Todoroki Wataru, Takemoto Masao, Sakai Togo, Tsuchihashi Takuya
Cardiovascular Center, Steel Memorial Yawata Hospital, 1-1-1 Haruno-machi, Yahatahigashi-ku, Kitakyushu 805-8508, Japan.
Eur Heart J Case Rep. 2023 Mar 6;7(3):ytad086. doi: 10.1093/ehjcr/ytad086. eCollection 2023 Mar.
Atrial fibrillation (AF) and heart failure (HF) frequently coexist, and AF is associated with an exacerbation of HF. Catheter ablation (CA) of AF has proved to be an established treatment for patients with HF associated with AF. Ordinarily, CA of AF is an elective procedure.
We present a 68-year-old male patient with chief complaints of palpitation and general malaise, and appetite loss, associated with acute decompensated HF (ADHF) resulting from drug-refractory AF and left ventricular (LV) diastolic dysfunction (DD). He underwent an urgent CA therapy for AF under mechanical support via intra-aortic balloon pumping (IABP), which dramatically improved his haemodynamic status and clinical outcomes.
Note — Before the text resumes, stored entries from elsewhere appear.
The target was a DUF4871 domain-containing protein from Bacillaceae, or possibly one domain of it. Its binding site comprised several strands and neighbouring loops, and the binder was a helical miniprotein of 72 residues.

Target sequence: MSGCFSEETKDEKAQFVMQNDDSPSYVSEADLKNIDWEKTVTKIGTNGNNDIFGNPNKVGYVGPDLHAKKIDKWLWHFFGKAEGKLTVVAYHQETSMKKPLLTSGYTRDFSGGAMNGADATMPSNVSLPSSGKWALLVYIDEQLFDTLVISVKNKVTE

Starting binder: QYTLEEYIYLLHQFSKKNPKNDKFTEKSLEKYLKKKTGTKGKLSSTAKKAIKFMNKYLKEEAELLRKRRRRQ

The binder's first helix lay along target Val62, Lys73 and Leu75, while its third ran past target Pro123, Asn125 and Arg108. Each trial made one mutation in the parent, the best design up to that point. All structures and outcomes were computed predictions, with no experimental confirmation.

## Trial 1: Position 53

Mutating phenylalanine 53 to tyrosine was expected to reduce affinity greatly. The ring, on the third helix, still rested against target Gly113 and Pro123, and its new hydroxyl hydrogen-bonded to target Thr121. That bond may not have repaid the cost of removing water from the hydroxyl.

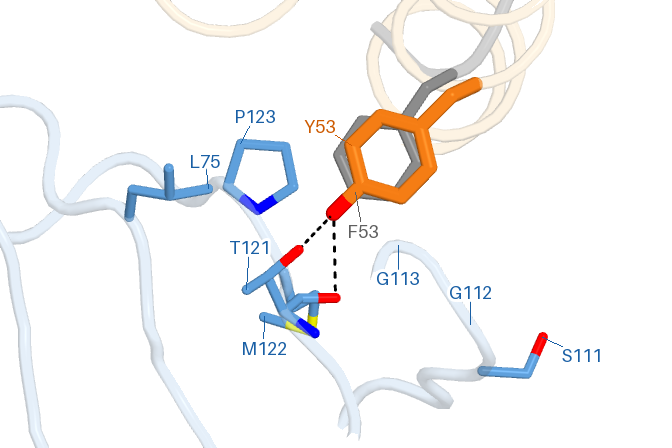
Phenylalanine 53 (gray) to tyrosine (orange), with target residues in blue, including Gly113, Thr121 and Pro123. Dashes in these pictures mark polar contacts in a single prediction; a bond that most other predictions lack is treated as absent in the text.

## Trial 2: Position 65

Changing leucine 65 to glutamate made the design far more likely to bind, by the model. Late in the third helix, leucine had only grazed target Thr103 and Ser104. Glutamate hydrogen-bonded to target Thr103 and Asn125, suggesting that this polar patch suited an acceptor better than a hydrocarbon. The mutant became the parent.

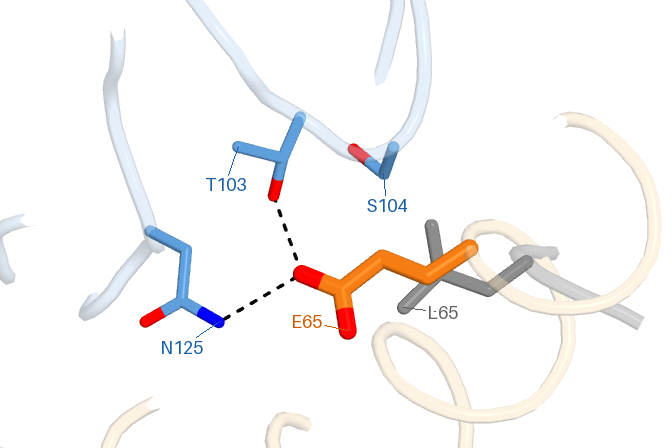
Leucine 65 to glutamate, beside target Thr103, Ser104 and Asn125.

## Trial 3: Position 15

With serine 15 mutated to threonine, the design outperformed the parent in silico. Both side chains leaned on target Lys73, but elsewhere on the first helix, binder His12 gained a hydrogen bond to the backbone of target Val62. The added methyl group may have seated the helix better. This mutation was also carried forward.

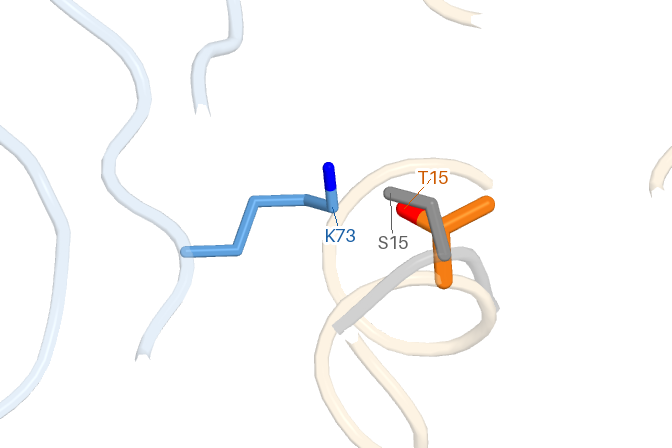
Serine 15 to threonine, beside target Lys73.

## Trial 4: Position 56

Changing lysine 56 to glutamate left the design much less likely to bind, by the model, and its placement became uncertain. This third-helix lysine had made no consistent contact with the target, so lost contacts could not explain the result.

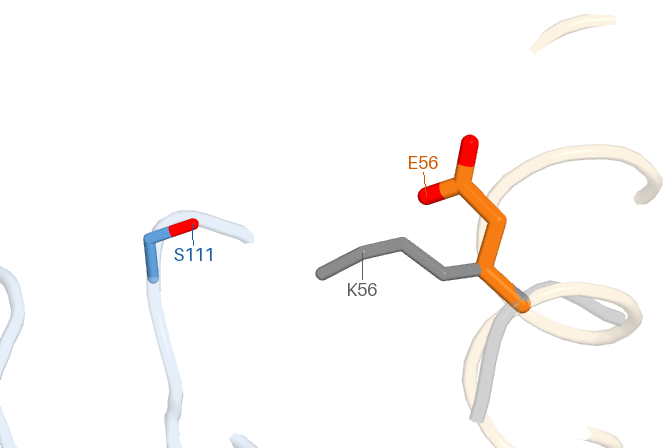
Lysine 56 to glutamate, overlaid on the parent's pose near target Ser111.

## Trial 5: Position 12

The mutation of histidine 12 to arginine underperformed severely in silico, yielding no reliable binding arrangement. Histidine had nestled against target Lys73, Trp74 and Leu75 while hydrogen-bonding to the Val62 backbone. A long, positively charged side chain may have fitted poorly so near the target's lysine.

Despite their shared common risk factors, AF, HF, and LVDD subtypes exacerbate one another and create a vicious triad of AF, HF, and LVDD, developing into ADHF. Thus, it is important to break this vicious cycle using non-invasive and/or invasive strategies. Performing an urgent CA of AF for ADHF may be a challenging strategy, which has not been well established. However, urgent CA using mechanical haemodynamic support, including IABP, might be an effective and feasible strategy in patients with medically intractable, severe ADHF associated with LVDD and drug-refractory AF as in the present case. Haemodynamically unstable patients, as in the present case, require prompt and careful monitoring of their clinical condition. Thus, it may also be important to consider the appropriate timing for providing optimal treatment in these patients.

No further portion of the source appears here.